**What this task involves**.
How does the data below read from its first line through the line containing "The target, from"? Print those lines exactly.

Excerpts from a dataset
----

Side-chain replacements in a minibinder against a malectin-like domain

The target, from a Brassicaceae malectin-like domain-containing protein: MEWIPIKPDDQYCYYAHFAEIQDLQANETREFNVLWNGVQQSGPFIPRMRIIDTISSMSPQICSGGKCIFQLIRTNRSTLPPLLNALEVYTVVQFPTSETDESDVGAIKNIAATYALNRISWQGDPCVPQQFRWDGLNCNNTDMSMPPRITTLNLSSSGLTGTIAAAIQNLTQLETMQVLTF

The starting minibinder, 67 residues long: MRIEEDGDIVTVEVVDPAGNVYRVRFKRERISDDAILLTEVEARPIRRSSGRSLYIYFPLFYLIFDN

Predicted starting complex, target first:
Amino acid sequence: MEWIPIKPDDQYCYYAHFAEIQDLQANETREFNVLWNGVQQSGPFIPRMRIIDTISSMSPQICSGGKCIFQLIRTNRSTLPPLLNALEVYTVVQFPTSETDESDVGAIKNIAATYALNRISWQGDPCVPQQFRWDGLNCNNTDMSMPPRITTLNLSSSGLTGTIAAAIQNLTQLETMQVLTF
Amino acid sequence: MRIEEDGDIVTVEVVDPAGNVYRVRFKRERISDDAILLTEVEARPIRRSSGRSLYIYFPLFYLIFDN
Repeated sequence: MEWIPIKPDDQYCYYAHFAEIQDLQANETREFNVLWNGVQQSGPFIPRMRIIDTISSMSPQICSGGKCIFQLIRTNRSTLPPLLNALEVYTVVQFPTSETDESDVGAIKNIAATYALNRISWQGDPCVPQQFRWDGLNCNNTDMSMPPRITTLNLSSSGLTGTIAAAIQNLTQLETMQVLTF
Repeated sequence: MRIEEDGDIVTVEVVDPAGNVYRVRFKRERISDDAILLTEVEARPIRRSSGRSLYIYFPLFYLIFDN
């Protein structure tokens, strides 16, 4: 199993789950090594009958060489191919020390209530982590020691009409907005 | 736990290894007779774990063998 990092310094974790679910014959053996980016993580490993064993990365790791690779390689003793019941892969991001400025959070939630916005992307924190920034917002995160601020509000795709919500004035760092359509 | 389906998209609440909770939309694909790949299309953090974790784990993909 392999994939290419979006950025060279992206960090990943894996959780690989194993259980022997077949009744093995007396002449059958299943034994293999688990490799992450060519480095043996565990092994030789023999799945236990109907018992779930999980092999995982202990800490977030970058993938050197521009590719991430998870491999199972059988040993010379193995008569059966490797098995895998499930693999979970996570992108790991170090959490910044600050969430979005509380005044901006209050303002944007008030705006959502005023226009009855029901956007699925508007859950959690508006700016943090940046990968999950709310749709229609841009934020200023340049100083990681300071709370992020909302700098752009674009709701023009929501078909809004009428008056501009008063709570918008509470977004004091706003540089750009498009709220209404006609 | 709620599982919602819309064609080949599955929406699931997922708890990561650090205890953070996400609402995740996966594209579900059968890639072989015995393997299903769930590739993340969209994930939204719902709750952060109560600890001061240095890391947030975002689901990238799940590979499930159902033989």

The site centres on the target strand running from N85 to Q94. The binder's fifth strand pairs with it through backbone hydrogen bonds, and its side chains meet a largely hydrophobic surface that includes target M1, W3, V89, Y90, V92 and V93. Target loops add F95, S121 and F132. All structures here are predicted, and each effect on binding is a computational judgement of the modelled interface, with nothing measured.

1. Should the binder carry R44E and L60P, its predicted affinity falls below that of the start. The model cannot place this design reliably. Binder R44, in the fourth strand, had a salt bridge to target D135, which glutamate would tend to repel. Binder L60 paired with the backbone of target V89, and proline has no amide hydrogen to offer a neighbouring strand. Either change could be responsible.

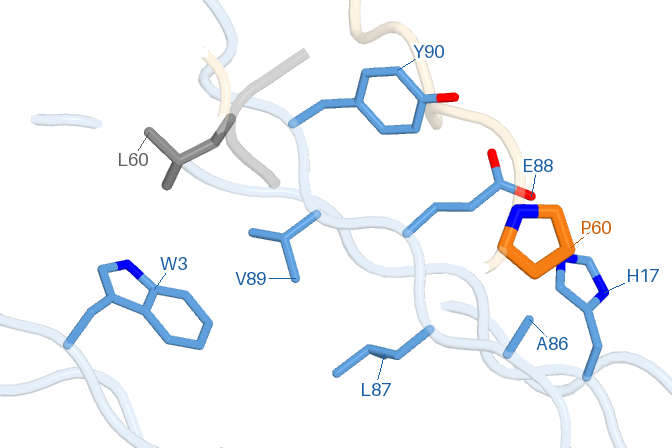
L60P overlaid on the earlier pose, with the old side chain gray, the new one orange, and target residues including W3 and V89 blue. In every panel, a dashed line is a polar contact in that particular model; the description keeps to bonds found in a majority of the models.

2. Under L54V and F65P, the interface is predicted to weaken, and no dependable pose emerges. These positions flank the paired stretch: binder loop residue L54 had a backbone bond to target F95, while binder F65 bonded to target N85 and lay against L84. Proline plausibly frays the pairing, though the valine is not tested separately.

----

**Solved exercise**.
Side-chain replacements in a minibinder against a malectin-like domain

The target, from a Brassicaceae malectin-like domain-containing protein: MEWIPIKPDDQYCYYAHFAEIQDLQANETREFNVLWNGVQQSGPFIPRMRIIDTISSMSPQICSGGKCIFQLIRTNRSTLPPLLNALEVYTVVQFPTSETDESDVGAIKNIAATYALNRISWQGDPCVPQQFRWDGLNCNNTDMSMPPRITTLNLSSSGLTGTIAAAIQNLTQLETMQVLTF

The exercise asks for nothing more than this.